I'm going to die - 9/11 victim
New York - They called on God and they called for human help, but in the end the victims who phoned from 9/11's inferno knew there was no one to hear their screams.
Most of the nearly 3 000 people blown apart on September 11 2001, when hijackers turned four planes into missiles against the Pentagon and New York's World Trade Centre, died in their own very private hell.
But thanks to the radios of first responders, cellphones, the office phones in the Twin Towers and even onboard payphones in the hijacked airliners, some of the doomed were able to place a final message to the outside world.

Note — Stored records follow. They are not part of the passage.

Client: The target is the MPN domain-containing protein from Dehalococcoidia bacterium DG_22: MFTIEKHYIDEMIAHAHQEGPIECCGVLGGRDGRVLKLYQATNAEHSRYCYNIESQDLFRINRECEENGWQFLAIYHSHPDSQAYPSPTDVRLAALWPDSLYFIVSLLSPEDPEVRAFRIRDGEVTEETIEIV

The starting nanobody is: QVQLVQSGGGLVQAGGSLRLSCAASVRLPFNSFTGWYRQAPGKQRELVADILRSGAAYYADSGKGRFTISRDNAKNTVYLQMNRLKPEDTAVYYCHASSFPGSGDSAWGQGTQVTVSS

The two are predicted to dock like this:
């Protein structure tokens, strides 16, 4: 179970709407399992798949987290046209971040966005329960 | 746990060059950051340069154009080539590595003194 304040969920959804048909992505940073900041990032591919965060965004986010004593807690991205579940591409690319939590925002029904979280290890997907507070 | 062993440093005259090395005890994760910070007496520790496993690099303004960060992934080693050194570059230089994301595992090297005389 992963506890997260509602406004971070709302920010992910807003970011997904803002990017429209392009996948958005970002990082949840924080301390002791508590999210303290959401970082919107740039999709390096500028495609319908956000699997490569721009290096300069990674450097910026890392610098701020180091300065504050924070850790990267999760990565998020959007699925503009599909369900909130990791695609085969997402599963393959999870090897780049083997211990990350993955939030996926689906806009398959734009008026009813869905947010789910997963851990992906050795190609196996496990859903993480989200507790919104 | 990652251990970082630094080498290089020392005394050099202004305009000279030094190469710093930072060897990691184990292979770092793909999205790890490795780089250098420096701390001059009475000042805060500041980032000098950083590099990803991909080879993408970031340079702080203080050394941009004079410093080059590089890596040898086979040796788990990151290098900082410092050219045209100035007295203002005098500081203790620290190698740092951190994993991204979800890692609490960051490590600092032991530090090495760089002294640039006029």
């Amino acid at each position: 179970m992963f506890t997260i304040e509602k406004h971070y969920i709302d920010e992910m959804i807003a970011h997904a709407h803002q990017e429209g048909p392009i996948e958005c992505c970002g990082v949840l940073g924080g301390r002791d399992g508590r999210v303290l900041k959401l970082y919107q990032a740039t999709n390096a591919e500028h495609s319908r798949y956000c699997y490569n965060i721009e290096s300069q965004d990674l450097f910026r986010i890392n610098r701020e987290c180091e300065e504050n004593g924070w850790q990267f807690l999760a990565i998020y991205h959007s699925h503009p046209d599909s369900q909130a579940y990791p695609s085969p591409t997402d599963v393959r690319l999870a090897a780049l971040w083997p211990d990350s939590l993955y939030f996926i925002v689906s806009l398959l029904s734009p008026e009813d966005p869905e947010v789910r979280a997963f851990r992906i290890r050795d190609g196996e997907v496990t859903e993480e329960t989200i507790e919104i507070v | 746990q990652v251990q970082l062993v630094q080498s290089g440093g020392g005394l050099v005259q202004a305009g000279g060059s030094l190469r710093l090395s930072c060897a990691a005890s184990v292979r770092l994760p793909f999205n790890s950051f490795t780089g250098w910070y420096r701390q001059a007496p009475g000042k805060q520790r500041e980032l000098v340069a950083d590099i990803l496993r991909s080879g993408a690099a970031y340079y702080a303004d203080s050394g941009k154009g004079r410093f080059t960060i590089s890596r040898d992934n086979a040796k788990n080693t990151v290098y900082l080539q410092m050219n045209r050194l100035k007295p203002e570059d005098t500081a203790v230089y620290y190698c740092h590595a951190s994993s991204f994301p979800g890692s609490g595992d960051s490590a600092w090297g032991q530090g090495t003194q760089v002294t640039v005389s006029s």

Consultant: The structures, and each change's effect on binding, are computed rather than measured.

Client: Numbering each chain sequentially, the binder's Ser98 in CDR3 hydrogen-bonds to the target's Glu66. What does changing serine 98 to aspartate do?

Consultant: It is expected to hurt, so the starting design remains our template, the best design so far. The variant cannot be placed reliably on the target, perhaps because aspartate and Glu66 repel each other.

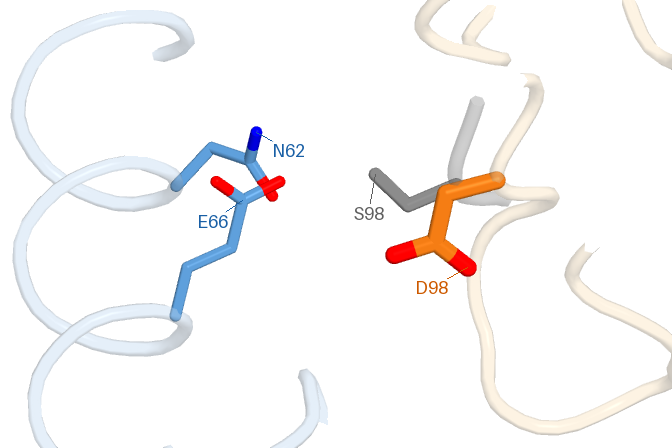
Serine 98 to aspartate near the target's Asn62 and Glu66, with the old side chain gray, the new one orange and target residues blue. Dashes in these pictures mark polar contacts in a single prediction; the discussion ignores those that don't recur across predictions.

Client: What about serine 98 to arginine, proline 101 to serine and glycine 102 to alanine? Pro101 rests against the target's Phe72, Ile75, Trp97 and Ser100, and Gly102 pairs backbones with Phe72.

Melissa Doi, a 32-year-old manager at IQ Financial Systems on the 83rd floor of the World Trade Centre’s South Tower, spoke to the emergency services for at least four minutes.
'Ma'am, say your prayers'
Doi, her terror-stricken voice contrasting starkly with the purposefully emotionless tone of the operator, described how the heat is making it hard to breathe.
"I"m going to die aren't I?" she cried.
"No, no, no, no, no." the operator responded.
"I'm going to die."
"Ma'am, ma'am, say your prayers," the operator said, trying to console her.
"Please God," Doi said.
The conversation apparently ended shortly after, Doi crying in a ragged voice: "Help!"
Among the other futile calls to the emergency services was a desperate last cellphone contact from insurance broker Kevin Cosgrove, just as his 99th-floor office disintegrated in the South Tower.
"Oh my God.... Aaaaarrggggghhhh!" Cosgrove, vice president of brokerage firm Aon Corp, is heard shouting at 09:58, his voice fading, amid crashing sounds of the collapsing tower, before the line cuts.
Passengers and crew on the four airliners also made heartbreaking last attempts to reach out to the living.
Brave flight attendant Betty Ong, on American Flight 11 from Boston, called ground control, calmly describing how two colleagues had been stabbed and "the cockpit's not answering the phone".
"I think we're getting hijacked," she said at 08:19. Less than half an hour later Ong and the rest of those on the plane disappeared in a fireball in the North Tower.
Alice Hoagland, mother of United Flight 93 passenger Mark Bingham, tried to call her son after seeing the shocking news. He didn't answer, so she told him, her voice remarkably calm and mother-like: "Try to take over the aircraft.... Group some people and do the best you can to get control".
Bingham, whom she calls "sweetie" in the message, is believed to have helped lead an insurrection against the hijackers that sent the plane crashing into a Pennsylvania field, rather than its likely target of Washington DC.
Seated on United Flight 175 just minutes before it smashed into the South Tower, Brian Sweeney also left a message, in this case to his wife Julie.
Following a chirpy, automatic "message one!" heard on the answering machine, his words are simple and moving.
"Listen, I'm on an airplane that's been hijacked," he says. "I just want you to know I absolutely love you. I want you to do good, go have a good time. Same to my parents and everybody. I totally love you."
The majority of victims' families never had a chance to say goodbye, or, in many cases of those killed at the World Trade Centre, even to identify their vapourised remains.
But a different sort of anguish afflicted those who were able to exchange final words.
Beverly Eckert remembers how happy she was to receive a call from her husband Sean Rooney at about 09:30: she assumed he'd been able to escape from his office in the Twin Towers.
But "he told me he was on the 105th floor, and I knew right away that Sean was never coming home".
After long minutes of talking, he whispered "'I love you' over and over. Then I suddenly heard this loud explosion," Eckert wrote in New York magazine this week. Her husband was still alive but they both knew what the sound was: the tower starting to collapse.
"I called his name in the phone over and over. Then I just sat there huddled on the floor holding the phone to my heart."